● **EXERCISE DESCRIPTION**
Look through the material below and return every line that contains "contact".

● **MATERIAL FOR THIS EXERCISE**
···

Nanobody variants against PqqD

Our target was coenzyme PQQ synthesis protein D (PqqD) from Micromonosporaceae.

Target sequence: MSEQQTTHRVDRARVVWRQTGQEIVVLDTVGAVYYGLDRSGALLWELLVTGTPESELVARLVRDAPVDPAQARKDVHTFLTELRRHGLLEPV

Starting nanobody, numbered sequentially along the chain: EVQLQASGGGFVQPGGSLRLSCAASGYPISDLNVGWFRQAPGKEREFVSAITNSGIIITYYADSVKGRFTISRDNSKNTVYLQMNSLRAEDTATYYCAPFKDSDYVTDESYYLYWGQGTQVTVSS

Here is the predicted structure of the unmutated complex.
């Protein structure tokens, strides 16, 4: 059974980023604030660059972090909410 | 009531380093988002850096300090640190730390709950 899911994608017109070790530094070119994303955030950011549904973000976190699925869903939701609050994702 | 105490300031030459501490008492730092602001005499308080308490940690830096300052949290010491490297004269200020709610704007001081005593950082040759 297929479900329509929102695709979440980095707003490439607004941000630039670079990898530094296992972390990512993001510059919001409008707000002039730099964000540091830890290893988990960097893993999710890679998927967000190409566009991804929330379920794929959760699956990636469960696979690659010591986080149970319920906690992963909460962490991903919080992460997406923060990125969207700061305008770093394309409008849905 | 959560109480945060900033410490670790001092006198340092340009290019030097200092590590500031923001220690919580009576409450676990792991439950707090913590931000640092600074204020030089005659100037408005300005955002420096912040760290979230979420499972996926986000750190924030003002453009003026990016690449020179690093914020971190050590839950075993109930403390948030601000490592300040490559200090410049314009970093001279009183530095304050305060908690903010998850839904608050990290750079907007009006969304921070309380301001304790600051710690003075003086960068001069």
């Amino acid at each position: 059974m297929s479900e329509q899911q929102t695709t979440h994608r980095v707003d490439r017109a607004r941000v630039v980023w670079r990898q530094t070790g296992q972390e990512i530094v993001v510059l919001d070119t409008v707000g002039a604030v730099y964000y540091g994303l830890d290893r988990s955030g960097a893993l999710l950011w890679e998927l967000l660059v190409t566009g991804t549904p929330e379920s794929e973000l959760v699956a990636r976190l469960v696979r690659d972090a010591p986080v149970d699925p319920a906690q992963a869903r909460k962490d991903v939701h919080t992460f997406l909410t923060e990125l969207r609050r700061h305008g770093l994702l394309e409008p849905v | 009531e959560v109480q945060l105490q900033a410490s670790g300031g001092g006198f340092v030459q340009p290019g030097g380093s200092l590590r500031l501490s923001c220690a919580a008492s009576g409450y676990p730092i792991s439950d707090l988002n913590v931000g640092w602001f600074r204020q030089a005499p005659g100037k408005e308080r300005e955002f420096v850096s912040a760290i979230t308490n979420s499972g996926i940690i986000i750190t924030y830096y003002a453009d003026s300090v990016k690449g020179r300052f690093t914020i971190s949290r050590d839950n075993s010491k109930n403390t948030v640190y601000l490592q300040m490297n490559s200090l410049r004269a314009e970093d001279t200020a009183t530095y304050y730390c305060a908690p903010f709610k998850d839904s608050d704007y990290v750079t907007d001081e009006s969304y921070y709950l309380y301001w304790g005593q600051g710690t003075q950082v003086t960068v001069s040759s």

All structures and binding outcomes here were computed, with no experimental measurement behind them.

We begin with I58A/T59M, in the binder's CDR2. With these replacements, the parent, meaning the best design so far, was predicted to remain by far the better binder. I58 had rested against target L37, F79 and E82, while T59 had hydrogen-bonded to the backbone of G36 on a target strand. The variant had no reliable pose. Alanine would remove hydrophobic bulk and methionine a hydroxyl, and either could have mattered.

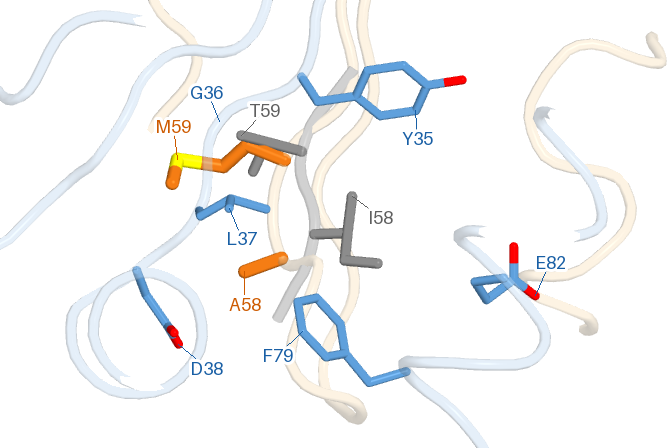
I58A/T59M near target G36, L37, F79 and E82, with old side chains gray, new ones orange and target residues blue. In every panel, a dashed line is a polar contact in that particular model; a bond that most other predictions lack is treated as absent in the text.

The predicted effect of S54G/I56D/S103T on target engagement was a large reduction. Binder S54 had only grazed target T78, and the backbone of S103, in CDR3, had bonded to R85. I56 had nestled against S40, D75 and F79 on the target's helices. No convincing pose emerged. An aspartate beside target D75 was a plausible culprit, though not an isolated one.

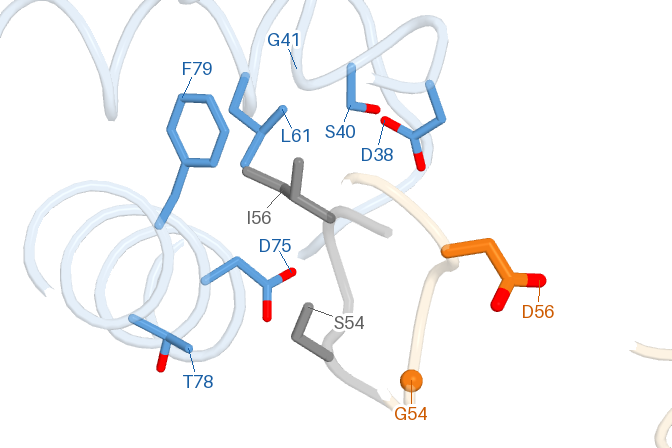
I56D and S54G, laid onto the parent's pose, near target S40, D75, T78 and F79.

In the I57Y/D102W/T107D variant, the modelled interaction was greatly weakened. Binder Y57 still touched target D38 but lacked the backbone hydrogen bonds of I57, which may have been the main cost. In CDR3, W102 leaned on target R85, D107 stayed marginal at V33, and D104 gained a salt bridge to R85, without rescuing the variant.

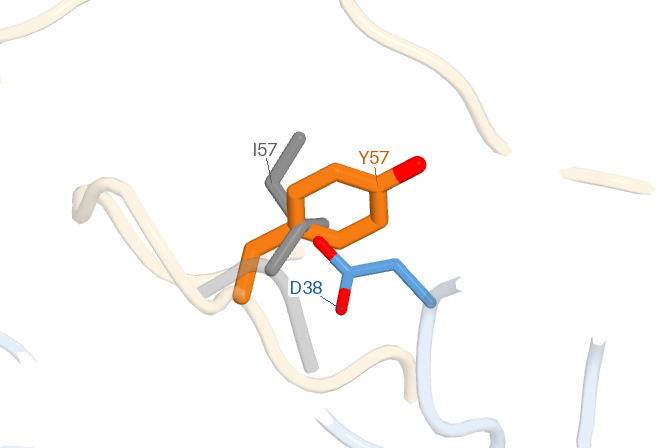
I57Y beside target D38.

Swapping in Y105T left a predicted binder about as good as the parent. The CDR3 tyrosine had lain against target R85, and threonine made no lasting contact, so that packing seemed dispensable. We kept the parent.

···

● **RESULT OF THE TASK**
I58A/T59M near target G36, L37, F79 and E82, with old side chains gray, new ones orange and target residues blue. In every panel, a dashed line is a polar contact in that particular model; a bond that most other predictions lack is treated as absent in the text.
Swapping in Y105T left a predicted binder about as good as the parent. The CDR3 tyrosine had lain against target R85, and threonine made no lasting contact, so that packing seemed dispensable. We kept the parent.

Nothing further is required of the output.